WORK INSTRUCTIONS:
Set down, word for word, the stretch of lines from the one containing "The p.Ile67Arg change" to the end of the records below.

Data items
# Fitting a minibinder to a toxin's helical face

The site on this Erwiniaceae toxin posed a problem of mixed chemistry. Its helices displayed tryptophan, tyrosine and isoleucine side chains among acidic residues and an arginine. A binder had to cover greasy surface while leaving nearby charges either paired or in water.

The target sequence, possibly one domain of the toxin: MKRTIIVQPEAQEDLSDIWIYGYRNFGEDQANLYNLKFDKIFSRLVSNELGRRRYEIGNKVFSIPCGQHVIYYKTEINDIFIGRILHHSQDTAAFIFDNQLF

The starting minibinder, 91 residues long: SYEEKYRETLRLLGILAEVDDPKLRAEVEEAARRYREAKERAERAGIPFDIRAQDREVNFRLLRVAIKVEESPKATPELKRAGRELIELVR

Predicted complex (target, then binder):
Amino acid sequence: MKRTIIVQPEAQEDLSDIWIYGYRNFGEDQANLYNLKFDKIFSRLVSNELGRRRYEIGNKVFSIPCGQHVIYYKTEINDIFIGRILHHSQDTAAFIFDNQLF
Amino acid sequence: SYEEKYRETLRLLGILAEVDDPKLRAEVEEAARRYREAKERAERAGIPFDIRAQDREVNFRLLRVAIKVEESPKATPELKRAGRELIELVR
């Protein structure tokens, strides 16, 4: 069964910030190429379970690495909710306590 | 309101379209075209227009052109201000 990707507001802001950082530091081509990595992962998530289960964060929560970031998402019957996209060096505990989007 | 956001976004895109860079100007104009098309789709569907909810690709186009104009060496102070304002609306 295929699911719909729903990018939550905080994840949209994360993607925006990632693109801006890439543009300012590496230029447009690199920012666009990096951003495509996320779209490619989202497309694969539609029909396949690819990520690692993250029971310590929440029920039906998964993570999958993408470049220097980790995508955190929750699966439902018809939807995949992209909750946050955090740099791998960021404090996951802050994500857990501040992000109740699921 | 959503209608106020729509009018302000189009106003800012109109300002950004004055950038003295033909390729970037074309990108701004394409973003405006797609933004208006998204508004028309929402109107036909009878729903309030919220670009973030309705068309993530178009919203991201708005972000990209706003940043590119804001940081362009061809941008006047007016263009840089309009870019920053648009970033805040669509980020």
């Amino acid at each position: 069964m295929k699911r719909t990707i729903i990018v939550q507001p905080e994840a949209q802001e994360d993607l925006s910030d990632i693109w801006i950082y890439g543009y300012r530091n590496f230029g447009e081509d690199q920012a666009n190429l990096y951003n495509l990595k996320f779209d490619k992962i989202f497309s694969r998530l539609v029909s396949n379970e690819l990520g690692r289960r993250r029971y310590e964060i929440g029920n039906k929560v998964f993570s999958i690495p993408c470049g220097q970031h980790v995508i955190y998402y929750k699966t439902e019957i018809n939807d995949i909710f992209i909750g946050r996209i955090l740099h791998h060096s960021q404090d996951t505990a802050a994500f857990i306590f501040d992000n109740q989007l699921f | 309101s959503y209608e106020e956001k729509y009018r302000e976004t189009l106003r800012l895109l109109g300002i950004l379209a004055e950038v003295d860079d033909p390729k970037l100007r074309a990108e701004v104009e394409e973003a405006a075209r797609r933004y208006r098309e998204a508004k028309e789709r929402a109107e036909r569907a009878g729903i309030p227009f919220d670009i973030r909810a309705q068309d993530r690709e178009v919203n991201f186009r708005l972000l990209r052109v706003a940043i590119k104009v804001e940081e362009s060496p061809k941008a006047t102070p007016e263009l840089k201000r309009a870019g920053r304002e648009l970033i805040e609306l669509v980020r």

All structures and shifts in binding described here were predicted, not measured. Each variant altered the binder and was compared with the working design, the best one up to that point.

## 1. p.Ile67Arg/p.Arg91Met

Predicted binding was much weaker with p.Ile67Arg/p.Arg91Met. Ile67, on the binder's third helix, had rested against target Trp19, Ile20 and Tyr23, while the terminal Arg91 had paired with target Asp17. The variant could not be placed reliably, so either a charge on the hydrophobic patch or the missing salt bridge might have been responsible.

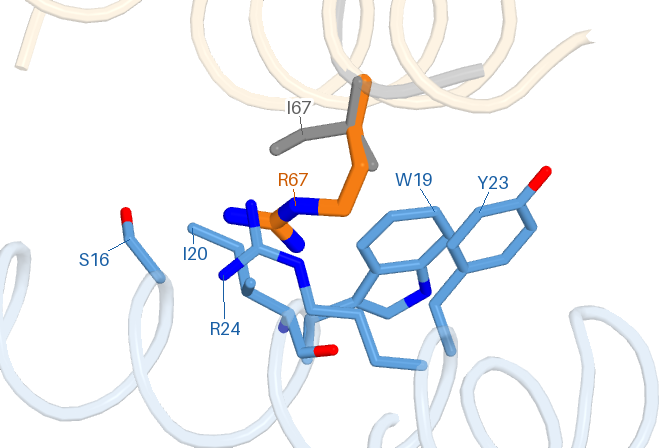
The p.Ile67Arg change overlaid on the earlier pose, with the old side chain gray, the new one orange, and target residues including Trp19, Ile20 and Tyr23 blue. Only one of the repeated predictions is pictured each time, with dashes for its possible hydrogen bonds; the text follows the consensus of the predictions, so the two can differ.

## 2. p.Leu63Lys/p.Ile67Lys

OUTPUT OF THE EXERCISE:
The p.Ile67Arg change overlaid on the earlier pose, with the old side chain gray, the new one orange, and target residues including Trp19, Ile20 and Tyr23 blue. Only one of the repeated predictions is pictured each time, with dashes for its possible hydrogen bonds; the text follows the consensus of the predictions, so the two can differ.

## 2. p.Leu63Lys/p.Ile67Lys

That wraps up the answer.